» **Information given**
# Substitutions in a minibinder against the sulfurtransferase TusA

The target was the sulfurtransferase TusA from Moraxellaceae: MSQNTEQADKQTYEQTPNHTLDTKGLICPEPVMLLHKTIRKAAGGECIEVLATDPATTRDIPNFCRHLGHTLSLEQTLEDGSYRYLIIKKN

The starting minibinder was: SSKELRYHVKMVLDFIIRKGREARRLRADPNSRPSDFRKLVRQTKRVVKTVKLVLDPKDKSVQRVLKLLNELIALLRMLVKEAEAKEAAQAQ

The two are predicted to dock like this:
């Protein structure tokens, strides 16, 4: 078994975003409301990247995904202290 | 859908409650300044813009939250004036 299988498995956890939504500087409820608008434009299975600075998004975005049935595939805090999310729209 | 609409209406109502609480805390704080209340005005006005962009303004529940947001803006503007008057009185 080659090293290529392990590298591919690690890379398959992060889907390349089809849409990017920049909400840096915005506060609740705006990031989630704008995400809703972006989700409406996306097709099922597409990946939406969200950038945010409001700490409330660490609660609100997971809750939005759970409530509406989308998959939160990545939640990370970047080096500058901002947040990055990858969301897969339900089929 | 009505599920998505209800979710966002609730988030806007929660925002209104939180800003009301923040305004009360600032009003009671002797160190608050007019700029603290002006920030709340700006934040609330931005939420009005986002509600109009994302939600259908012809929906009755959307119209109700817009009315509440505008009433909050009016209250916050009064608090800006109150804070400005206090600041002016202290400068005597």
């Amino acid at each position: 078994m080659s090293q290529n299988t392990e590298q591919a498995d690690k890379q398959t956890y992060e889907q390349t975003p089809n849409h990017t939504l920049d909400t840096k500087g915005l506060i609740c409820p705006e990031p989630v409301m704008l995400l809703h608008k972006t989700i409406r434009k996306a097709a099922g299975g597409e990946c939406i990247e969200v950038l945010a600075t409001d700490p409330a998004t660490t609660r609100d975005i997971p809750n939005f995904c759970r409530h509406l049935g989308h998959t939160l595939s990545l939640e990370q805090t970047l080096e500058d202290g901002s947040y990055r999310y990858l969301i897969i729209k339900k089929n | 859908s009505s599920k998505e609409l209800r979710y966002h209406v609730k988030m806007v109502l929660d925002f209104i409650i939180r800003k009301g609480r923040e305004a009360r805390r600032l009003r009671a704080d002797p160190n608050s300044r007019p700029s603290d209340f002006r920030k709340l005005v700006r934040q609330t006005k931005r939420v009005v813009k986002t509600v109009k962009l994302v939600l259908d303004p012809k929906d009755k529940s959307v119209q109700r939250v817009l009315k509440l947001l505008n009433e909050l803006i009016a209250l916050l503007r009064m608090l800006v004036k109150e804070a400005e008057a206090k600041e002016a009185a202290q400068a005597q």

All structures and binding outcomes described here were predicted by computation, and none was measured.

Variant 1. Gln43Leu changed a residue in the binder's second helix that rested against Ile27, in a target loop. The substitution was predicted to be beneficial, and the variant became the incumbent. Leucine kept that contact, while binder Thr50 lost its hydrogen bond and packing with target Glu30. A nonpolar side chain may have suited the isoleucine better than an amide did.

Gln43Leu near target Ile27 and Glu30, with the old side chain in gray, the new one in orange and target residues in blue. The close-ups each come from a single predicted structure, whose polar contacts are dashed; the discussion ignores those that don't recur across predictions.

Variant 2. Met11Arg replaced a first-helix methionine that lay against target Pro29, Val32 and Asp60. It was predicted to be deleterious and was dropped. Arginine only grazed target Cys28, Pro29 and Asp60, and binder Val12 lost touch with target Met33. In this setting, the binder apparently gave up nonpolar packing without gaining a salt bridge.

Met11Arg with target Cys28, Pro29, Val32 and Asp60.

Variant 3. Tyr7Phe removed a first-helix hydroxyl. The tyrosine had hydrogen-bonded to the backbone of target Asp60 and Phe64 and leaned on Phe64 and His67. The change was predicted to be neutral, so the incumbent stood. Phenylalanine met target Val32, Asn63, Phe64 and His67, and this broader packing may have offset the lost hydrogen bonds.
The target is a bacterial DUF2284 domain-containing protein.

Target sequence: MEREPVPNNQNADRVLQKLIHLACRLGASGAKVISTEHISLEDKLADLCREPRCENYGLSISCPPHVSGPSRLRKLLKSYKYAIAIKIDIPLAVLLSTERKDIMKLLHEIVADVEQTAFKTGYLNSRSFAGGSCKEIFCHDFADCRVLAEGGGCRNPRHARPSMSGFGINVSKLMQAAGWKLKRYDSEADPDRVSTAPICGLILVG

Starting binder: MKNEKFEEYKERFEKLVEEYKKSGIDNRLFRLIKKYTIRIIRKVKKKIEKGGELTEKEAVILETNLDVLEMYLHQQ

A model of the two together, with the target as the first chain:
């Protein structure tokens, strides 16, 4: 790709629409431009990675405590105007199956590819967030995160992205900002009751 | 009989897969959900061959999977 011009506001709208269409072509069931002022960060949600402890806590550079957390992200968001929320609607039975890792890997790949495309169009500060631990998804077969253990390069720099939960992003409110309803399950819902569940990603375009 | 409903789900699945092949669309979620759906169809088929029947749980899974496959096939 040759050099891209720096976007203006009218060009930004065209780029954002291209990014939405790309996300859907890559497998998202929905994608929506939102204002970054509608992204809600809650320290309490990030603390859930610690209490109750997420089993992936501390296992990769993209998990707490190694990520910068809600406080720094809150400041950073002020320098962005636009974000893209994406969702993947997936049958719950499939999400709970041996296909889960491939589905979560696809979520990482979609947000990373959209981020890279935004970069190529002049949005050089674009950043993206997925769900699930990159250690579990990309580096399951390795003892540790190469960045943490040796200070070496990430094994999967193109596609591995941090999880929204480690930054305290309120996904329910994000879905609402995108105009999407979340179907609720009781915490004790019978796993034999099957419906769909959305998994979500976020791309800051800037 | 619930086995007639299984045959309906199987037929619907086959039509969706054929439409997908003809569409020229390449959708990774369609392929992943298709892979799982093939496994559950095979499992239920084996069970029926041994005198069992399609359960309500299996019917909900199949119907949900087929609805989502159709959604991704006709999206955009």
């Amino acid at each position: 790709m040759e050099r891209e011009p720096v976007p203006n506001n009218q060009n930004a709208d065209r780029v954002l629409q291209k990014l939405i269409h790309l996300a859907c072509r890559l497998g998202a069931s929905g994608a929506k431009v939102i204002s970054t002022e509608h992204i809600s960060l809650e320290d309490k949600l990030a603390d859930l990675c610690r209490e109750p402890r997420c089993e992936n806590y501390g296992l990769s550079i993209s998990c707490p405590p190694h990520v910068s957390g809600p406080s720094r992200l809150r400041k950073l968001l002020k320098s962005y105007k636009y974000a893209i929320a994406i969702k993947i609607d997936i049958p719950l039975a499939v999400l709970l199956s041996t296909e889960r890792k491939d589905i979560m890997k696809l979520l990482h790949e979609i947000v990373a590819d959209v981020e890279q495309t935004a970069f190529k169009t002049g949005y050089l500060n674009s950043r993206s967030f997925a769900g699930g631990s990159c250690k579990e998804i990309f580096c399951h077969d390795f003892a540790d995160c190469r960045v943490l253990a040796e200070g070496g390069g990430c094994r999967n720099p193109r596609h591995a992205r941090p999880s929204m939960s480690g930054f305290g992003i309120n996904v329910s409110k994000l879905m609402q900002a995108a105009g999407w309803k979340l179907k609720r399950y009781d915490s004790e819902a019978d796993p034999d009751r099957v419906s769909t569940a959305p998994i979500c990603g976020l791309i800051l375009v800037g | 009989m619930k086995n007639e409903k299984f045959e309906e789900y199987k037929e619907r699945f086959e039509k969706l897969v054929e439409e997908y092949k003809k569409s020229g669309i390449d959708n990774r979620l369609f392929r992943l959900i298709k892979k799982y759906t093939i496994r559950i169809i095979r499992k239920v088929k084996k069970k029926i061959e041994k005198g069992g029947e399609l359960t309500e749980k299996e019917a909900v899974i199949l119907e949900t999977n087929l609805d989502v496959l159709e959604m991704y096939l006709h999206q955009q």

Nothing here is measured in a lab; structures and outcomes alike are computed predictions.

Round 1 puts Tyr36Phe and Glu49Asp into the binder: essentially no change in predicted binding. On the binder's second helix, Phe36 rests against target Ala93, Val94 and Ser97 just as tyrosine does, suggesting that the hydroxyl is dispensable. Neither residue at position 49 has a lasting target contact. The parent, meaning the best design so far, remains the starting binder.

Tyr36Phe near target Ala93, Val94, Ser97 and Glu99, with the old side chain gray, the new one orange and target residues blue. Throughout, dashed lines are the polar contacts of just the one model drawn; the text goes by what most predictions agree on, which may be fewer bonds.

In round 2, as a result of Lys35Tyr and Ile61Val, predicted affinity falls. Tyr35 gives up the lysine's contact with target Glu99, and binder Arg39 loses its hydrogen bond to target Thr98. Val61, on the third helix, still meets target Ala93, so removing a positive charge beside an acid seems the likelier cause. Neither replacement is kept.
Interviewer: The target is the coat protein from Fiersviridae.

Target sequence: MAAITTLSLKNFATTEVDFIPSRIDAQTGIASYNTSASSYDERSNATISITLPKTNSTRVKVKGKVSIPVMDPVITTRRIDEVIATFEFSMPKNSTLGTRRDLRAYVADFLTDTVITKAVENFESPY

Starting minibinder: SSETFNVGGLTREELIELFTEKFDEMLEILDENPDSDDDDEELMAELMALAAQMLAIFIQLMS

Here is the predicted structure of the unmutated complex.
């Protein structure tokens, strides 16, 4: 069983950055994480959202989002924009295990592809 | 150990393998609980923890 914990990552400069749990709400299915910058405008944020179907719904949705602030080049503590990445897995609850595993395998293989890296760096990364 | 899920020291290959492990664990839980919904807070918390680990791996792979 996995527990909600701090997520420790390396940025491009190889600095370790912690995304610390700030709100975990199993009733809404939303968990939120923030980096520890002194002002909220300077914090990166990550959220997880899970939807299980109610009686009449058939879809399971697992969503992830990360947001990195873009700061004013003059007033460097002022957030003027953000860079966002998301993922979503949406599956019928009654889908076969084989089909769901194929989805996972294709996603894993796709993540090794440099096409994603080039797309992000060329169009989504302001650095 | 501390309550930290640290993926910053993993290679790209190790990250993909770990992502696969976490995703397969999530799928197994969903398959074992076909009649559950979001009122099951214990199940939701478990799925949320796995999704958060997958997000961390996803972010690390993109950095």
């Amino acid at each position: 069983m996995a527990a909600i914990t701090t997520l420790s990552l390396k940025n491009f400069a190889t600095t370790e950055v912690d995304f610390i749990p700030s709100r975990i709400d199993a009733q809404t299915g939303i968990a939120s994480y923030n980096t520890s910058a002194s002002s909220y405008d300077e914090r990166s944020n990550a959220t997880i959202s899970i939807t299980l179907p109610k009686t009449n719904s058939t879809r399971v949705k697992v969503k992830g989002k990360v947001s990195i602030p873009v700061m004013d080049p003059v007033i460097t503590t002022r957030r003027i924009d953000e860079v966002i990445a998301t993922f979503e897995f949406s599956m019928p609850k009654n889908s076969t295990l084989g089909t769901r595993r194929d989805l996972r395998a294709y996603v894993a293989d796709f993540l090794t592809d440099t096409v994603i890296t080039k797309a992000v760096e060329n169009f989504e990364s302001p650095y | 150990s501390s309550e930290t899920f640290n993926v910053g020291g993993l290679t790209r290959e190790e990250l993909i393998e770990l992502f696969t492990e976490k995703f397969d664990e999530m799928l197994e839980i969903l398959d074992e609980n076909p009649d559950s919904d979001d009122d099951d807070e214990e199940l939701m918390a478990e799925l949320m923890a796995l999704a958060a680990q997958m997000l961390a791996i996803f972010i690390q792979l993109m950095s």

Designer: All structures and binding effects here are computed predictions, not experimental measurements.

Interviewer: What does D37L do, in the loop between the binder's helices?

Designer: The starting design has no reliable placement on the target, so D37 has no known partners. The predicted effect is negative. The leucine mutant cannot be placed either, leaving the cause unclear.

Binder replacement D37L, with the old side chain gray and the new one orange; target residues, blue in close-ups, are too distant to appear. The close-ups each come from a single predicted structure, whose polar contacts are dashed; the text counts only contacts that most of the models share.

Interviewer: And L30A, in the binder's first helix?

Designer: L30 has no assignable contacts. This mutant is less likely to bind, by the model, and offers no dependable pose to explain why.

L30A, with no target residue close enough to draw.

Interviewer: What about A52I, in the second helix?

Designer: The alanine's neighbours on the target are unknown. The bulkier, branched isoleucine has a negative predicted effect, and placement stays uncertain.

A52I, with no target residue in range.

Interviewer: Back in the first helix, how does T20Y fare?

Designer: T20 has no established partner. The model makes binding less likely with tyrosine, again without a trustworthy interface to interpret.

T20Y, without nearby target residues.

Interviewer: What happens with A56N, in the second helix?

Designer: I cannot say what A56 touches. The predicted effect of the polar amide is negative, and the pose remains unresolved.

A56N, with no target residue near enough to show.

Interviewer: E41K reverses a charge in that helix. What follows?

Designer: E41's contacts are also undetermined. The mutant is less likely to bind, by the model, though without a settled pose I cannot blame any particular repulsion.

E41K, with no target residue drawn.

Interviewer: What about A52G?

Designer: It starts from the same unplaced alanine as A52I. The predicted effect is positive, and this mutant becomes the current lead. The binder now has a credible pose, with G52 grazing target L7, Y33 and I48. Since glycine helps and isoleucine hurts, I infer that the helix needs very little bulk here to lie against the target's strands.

» **About this exercise**
Look through the records above and please copy every line in which the string "outcomes" occurs.

» **Task answer**
All structures and binding outcomes described here were predicted by computation, and none was measured.
Nothing here is measured in a lab; structures and outcomes alike are computed predictions.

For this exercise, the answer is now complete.